PROBLEM STATEMENT — Read through the listing and copy every line that contains the word "binding".

_ _ _

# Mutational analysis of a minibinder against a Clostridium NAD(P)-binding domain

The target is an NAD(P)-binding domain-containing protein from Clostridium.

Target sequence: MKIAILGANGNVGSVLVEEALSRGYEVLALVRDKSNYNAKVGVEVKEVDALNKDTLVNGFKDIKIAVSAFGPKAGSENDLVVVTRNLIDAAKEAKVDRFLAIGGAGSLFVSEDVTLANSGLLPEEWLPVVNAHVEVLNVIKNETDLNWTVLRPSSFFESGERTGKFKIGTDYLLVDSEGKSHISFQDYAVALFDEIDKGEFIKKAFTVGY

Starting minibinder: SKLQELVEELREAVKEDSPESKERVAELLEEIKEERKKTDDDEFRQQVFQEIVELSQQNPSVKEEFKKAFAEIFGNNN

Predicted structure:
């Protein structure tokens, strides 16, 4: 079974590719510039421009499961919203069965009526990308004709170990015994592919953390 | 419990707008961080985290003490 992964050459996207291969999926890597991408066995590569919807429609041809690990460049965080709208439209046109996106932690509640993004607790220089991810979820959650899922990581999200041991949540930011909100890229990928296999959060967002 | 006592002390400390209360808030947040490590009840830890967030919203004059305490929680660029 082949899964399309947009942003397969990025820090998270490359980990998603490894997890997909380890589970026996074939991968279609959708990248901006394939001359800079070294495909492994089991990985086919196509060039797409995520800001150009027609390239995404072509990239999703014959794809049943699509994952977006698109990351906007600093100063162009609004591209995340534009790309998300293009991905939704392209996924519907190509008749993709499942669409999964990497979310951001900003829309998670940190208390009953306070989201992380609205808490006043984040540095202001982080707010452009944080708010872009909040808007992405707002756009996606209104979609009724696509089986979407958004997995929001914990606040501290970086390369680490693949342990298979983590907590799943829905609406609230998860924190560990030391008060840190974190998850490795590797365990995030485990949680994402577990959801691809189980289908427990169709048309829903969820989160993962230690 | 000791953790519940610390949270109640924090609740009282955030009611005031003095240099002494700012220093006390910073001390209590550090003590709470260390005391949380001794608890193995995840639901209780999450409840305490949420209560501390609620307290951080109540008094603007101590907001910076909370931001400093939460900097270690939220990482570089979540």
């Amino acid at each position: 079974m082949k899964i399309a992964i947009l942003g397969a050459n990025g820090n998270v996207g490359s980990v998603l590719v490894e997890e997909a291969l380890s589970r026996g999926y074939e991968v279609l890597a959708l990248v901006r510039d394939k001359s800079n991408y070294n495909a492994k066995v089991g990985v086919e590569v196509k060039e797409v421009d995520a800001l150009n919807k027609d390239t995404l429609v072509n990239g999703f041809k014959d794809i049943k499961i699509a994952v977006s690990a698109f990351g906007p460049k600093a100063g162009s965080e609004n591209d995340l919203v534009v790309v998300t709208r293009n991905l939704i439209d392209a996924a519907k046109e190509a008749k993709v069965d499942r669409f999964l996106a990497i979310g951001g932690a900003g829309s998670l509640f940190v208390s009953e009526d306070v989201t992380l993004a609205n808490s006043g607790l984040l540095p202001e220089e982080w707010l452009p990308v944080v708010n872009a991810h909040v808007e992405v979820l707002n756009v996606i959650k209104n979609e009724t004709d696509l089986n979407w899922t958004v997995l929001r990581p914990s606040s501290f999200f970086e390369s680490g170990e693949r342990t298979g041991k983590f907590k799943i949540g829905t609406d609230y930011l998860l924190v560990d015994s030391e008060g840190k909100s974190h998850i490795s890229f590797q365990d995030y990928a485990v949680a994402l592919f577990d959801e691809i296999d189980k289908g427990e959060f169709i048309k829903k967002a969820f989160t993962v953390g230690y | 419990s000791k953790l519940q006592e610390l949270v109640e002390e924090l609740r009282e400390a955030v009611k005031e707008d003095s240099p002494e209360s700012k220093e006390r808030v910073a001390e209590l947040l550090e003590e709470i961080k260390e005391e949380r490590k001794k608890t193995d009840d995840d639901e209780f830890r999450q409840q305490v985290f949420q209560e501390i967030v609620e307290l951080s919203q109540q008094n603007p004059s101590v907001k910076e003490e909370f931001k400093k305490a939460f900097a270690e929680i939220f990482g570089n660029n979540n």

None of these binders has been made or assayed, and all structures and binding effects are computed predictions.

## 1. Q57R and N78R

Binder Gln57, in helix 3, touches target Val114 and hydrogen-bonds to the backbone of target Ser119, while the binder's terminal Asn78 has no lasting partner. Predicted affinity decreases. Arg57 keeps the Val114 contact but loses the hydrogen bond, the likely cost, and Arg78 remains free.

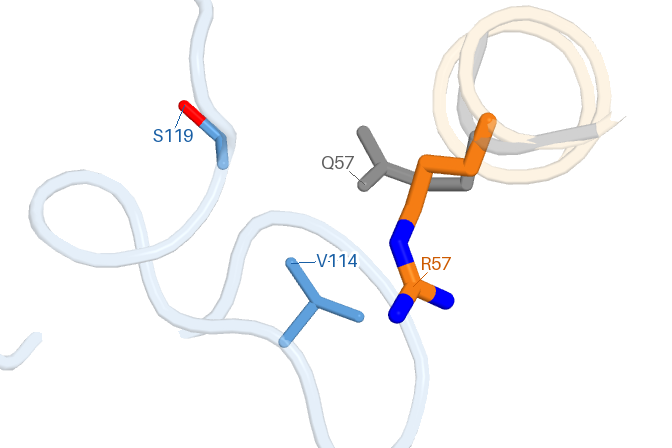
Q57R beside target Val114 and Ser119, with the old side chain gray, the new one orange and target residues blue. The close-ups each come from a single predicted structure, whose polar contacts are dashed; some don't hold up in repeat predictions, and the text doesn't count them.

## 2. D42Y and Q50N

_ _ _

REPLY TO THE EXERCISE —
# Mutational analysis of a minibinder against a Clostridium NAD(P)-binding domain
The target is an NAD(P)-binding domain-containing protein from Clostridium.
None of these binders has been made or assayed, and all structures and binding effects are computed predictions.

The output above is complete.